這兩個女孩,是兩個好姐妹,她們的立場,其實是向著指導員和馬玲那邊比較多一點。
為什么呢
其實說來原因很簡單,因為指導員現在是管分錢的,她們害怕指導員不分錢給她們或者少分給她們。
而馬玲,馬玲是出了名的流氓分子,是個恐怖分子,得罪了她,都沒有好處。
可現在的問題是,蘭蘭既然跳出來幫了我說話,那還能回得去嗎
那小心眼的指導員和馬玲,是不可能再容得下她了。
風荷站了出來“我們跟著你們”
蘭蘭也站了過來。
徐男抱了抱風荷,又抱了抱蘭蘭。
我說道“讓我也抱一下,抱一下”
小岳推開了我“你去死。”
她們都哈哈笑了起來。
到了那個黑店,黑店今天在我眼里,看起來都那么的可愛,都不黑了。
我點了很多菜,點了啤酒。
上菜上酒,我倒酒的時候,徐男沈月搶著我干了這活兒。
我舉起酒杯說道“真的是好感激好感激你們。在我最需要你們幫助的時候,你們毫不猶豫的站了出來,幫了我。我會銘記于心。讓我敬你們這一杯,謝謝你們”

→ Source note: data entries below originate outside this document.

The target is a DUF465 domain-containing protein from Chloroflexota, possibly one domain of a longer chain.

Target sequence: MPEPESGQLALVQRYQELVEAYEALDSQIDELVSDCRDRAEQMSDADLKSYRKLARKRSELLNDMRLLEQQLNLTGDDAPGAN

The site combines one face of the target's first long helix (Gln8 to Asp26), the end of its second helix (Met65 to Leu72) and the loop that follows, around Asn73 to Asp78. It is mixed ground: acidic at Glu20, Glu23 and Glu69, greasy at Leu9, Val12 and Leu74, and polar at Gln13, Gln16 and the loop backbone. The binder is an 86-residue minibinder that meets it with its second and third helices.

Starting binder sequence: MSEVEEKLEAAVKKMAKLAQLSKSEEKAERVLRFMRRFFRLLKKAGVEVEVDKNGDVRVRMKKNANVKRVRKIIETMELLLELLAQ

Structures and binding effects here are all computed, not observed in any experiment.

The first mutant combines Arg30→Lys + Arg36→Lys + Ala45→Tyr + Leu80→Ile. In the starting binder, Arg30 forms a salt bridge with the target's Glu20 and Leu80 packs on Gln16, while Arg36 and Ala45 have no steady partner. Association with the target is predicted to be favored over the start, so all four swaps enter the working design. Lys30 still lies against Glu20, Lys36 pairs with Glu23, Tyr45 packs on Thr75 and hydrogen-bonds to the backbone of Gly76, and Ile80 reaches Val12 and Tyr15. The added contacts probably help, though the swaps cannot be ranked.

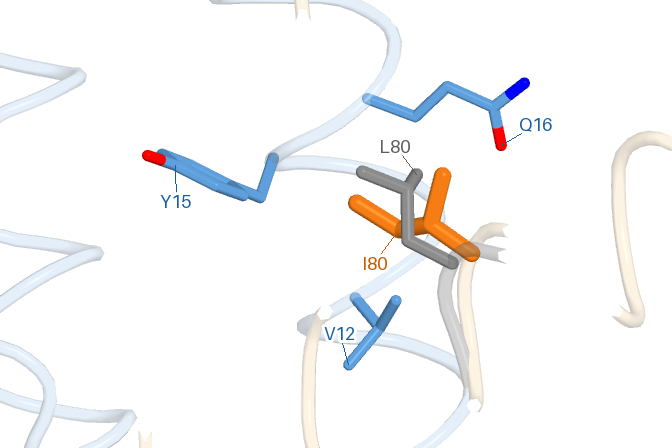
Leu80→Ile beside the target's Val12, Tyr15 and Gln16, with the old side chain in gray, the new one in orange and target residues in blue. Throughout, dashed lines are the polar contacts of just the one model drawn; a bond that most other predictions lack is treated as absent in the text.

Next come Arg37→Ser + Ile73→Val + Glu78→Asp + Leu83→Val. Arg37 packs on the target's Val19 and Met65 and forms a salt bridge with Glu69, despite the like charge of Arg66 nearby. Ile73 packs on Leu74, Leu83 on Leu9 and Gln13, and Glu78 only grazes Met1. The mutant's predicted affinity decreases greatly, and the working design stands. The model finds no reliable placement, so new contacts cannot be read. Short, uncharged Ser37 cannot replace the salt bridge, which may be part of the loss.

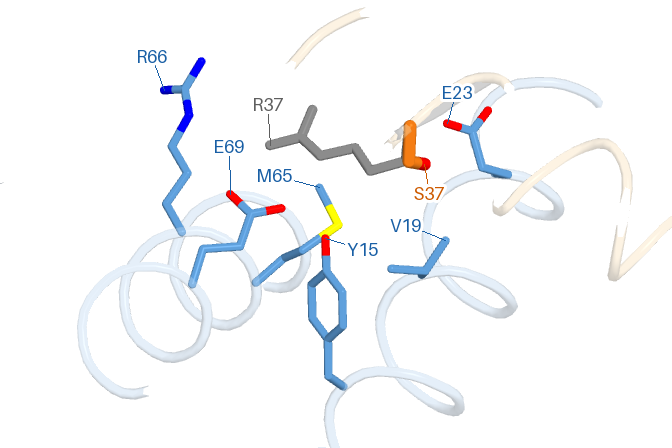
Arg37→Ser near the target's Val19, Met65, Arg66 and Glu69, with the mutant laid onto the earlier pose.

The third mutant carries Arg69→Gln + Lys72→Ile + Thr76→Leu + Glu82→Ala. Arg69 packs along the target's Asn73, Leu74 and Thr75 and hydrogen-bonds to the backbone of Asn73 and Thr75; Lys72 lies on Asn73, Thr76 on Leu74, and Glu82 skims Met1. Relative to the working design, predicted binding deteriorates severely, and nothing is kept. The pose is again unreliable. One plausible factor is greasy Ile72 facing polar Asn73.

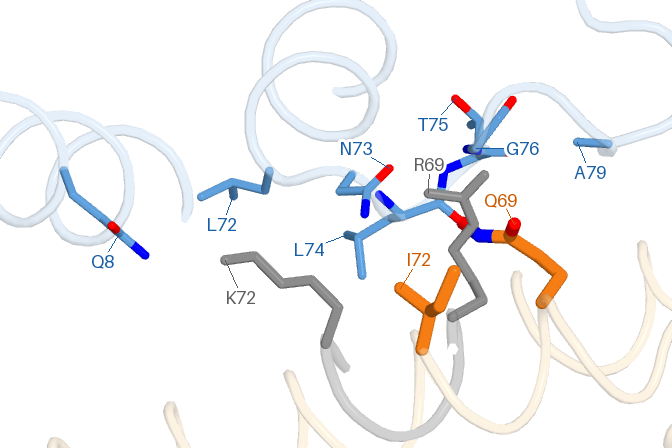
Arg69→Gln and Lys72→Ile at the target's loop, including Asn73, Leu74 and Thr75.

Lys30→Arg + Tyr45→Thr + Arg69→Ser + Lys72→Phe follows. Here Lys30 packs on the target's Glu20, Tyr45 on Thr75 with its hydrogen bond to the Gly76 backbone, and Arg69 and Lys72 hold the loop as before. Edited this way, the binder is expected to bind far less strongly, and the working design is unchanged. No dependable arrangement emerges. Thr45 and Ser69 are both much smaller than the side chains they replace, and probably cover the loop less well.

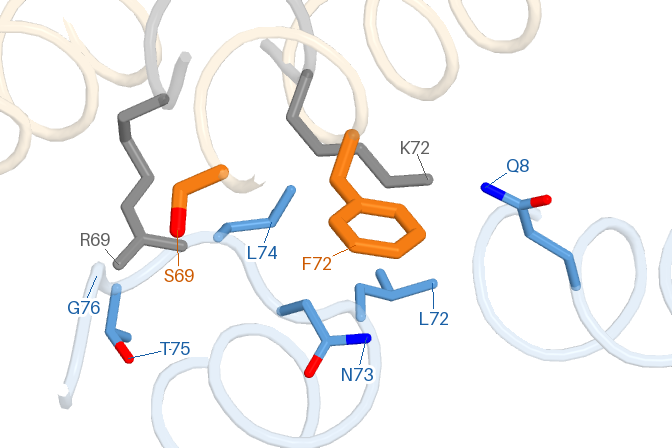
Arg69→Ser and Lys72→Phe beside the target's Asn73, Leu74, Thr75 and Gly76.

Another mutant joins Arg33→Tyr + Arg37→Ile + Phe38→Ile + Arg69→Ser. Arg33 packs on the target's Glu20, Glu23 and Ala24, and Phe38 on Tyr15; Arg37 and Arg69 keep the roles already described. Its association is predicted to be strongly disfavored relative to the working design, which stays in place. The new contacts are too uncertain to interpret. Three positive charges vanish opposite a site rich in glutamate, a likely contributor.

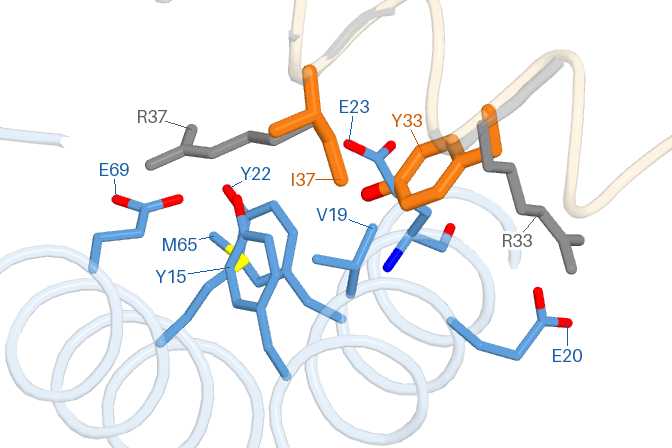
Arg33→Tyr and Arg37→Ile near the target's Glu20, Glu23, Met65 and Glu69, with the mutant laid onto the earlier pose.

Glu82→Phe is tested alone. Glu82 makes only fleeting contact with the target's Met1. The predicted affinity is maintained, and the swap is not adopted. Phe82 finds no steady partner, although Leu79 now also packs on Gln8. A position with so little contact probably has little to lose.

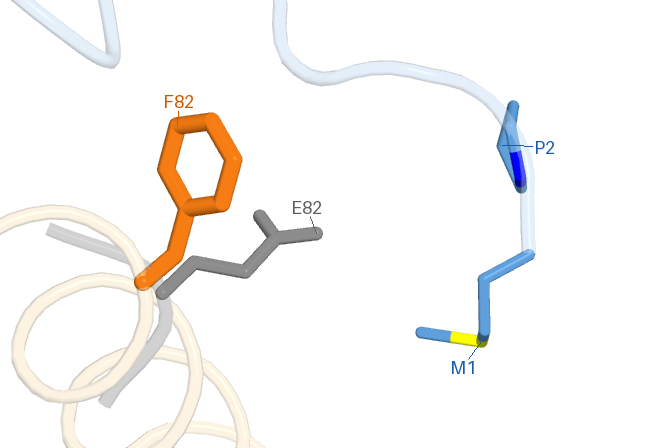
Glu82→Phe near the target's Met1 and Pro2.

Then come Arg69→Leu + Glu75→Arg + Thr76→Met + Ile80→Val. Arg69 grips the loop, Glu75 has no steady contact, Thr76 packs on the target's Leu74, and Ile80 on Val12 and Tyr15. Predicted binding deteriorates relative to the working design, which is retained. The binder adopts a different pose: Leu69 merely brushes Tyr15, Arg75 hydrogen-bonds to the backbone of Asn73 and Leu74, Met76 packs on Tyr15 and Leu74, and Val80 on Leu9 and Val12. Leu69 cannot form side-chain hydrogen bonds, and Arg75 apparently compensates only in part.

小岳說道“好感動啊,說的我都快哭了,我們先喝了這一杯吧。”
大家一起喝了這一杯。
小岳說“我覺得吧,張帆人很好,所以我們才愿意幫他,我們尊重敬佩他。對吧,讓我們一人輪流敬他一杯酒怎么樣”
我急忙說道“你們的敬佩,尊重,我已經感受到了,就不用通過敬酒來表達了。”
小岳說“一切情義都在酒水中了,姐妹們,是不是啊”
大家馬上說是。
然后氣氛很歡樂,我被輪番灌酒。
喝著喝著,我問徐男道“男哥,當時我被康雪逼得都快哭了的時候,你怎么就那么有勇氣,第一個跳出來和她們對抗了。”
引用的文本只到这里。